──────── Data to process ────────
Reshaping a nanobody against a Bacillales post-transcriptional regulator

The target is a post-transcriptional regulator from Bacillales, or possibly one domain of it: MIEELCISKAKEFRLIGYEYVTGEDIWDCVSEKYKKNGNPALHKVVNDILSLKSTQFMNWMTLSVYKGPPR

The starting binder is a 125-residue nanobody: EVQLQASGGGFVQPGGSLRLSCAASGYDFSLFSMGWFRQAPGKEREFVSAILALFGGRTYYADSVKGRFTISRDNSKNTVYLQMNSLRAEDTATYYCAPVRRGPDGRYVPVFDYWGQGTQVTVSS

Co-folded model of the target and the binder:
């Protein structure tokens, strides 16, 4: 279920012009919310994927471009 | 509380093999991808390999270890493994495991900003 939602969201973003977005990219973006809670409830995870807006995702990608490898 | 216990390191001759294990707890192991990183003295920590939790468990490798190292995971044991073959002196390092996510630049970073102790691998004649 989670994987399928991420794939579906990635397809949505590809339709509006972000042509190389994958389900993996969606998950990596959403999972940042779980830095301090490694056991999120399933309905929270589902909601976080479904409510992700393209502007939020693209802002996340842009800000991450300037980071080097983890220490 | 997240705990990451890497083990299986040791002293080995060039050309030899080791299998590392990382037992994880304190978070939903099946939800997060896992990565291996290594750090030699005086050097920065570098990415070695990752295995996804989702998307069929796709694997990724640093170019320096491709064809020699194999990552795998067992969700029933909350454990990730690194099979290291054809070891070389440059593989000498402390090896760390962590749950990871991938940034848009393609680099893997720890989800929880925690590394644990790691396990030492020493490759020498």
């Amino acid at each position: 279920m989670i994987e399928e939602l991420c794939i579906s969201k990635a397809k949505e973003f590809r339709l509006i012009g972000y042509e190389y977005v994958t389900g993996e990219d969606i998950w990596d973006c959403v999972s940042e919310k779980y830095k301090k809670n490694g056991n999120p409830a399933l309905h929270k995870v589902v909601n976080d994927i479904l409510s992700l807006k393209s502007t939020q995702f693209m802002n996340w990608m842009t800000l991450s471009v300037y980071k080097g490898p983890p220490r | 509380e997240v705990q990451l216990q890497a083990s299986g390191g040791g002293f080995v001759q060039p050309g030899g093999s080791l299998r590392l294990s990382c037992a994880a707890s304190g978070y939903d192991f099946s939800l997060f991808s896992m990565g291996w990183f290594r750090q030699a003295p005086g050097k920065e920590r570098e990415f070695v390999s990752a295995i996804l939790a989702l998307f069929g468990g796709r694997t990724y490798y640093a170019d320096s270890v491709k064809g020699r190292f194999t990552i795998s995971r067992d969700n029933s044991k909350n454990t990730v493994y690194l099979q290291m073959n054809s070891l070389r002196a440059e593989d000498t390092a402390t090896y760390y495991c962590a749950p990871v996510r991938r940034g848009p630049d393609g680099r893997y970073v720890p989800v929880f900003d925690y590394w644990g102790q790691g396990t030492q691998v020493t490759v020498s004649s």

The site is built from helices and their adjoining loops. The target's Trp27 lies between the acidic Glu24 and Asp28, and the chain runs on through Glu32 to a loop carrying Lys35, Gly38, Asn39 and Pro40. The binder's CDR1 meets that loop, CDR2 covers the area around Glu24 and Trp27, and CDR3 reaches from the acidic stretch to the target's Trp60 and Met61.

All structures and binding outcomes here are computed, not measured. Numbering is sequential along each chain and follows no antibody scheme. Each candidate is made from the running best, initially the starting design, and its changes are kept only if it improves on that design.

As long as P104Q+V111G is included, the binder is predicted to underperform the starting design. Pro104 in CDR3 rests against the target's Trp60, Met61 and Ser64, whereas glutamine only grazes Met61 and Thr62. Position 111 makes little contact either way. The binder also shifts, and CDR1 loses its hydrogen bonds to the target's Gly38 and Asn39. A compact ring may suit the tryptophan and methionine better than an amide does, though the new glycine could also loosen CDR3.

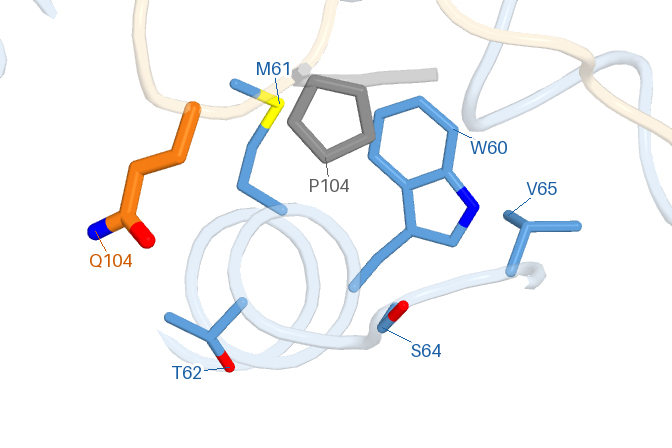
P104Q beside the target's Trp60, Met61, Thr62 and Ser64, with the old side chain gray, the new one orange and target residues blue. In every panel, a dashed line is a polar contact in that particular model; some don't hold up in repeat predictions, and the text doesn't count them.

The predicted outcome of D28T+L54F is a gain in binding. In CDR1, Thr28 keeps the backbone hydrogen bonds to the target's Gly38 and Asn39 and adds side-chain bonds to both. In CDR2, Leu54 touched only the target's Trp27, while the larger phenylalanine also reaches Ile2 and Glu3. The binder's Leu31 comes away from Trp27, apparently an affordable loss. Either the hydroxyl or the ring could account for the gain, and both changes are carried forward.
────────
*Task to carry out*.
Return every line of the preceding records in which the word "transcriptional" appears.

*Result of the task*.
Reshaping a nanobody against a Bacillales post-transcriptional regulator
The target is a post-transcriptional regulator from Bacillales, or possibly one domain of it: MIEELCISKAKEFRLIGYEYVTGEDIWDCVSEKYKKNGNPALHKVVNDILSLKSTQFMNWMTLSVYKGPPR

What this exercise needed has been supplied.